[INPUT Boundary: Start]
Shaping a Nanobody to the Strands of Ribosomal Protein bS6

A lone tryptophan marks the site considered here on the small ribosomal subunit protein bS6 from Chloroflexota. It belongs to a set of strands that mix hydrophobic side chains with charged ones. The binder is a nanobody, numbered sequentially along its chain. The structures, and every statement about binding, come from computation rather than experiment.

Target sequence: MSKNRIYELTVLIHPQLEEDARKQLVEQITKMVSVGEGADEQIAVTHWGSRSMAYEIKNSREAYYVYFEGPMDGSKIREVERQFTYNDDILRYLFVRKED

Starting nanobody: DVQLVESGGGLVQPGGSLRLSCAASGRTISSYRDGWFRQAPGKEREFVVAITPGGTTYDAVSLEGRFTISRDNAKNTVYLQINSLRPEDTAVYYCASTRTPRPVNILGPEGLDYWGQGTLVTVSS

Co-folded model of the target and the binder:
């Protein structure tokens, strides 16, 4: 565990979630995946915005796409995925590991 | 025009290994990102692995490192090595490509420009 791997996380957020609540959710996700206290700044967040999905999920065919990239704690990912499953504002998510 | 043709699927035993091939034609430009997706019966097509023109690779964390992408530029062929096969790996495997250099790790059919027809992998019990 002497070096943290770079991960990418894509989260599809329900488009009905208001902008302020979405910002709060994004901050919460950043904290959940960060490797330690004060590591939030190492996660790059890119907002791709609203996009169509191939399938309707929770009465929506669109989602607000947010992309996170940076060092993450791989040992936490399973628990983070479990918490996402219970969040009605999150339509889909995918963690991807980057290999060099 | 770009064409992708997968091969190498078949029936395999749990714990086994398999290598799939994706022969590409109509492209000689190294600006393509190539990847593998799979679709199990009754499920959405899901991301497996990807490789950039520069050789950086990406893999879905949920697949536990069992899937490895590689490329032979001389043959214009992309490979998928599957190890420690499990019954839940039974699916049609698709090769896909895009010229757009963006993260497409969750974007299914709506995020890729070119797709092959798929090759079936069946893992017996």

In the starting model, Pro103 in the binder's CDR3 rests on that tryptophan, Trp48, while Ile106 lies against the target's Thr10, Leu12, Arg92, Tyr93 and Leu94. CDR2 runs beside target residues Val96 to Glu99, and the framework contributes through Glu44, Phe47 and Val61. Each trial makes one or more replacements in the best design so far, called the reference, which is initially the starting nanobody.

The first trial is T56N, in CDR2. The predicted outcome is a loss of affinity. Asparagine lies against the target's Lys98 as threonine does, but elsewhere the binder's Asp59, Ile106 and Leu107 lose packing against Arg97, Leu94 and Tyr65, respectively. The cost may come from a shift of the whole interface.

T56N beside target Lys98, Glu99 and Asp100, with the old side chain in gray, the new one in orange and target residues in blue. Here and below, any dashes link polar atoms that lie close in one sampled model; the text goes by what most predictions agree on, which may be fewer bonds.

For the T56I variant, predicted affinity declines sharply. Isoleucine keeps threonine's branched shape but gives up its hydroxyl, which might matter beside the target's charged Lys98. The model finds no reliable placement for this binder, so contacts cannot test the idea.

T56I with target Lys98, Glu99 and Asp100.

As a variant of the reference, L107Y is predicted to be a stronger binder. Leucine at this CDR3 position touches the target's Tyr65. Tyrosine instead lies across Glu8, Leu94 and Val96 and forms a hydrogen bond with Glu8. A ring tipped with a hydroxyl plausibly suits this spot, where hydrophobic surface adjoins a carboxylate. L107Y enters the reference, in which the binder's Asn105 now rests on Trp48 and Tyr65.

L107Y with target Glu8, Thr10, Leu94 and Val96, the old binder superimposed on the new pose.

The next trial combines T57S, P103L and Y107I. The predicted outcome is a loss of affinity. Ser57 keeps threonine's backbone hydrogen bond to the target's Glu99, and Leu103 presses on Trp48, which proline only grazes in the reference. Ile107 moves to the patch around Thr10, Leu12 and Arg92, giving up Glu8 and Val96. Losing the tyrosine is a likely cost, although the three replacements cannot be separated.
[INPUT Boundary: End]
- **WHAT THE EXERCISE ASKS**
Copy the lines above exactly, beginning at the line containing "T56I with target Lys98, Glu99 and Asp100." and stopping at the last line.

- **EXPECTED ANSWER**
T56I with target Lys98, Glu99 and Asp100.

As a variant of the reference, L107Y is predicted to be a stronger binder. Leucine at this CDR3 position touches the target's Tyr65. Tyrosine instead lies across Glu8, Leu94 and Val96 and forms a hydrogen bond with Glu8. A ring tipped with a hydroxyl plausibly suits this spot, where hydrophobic surface adjoins a carboxylate. L107Y enters the reference, in which the binder's Asn105 now rests on Trp48 and Tyr65.

L107Y with target Glu8, Thr10, Leu94 and Val96, the old binder superimposed on the new pose.

The next trial combines T57S, P103L and Y107I. The predicted outcome is a loss of affinity. Ser57 keeps threonine's backbone hydrogen bond to the target's Glu99, and Leu103 presses on Trp48, which proline only grazes in the reference. Ile107 moves to the patch around Thr10, Leu12 and Arg92, giving up Glu8 and Val96. Losing the tyrosine is a likely cost, although the three replacements cannot be separated.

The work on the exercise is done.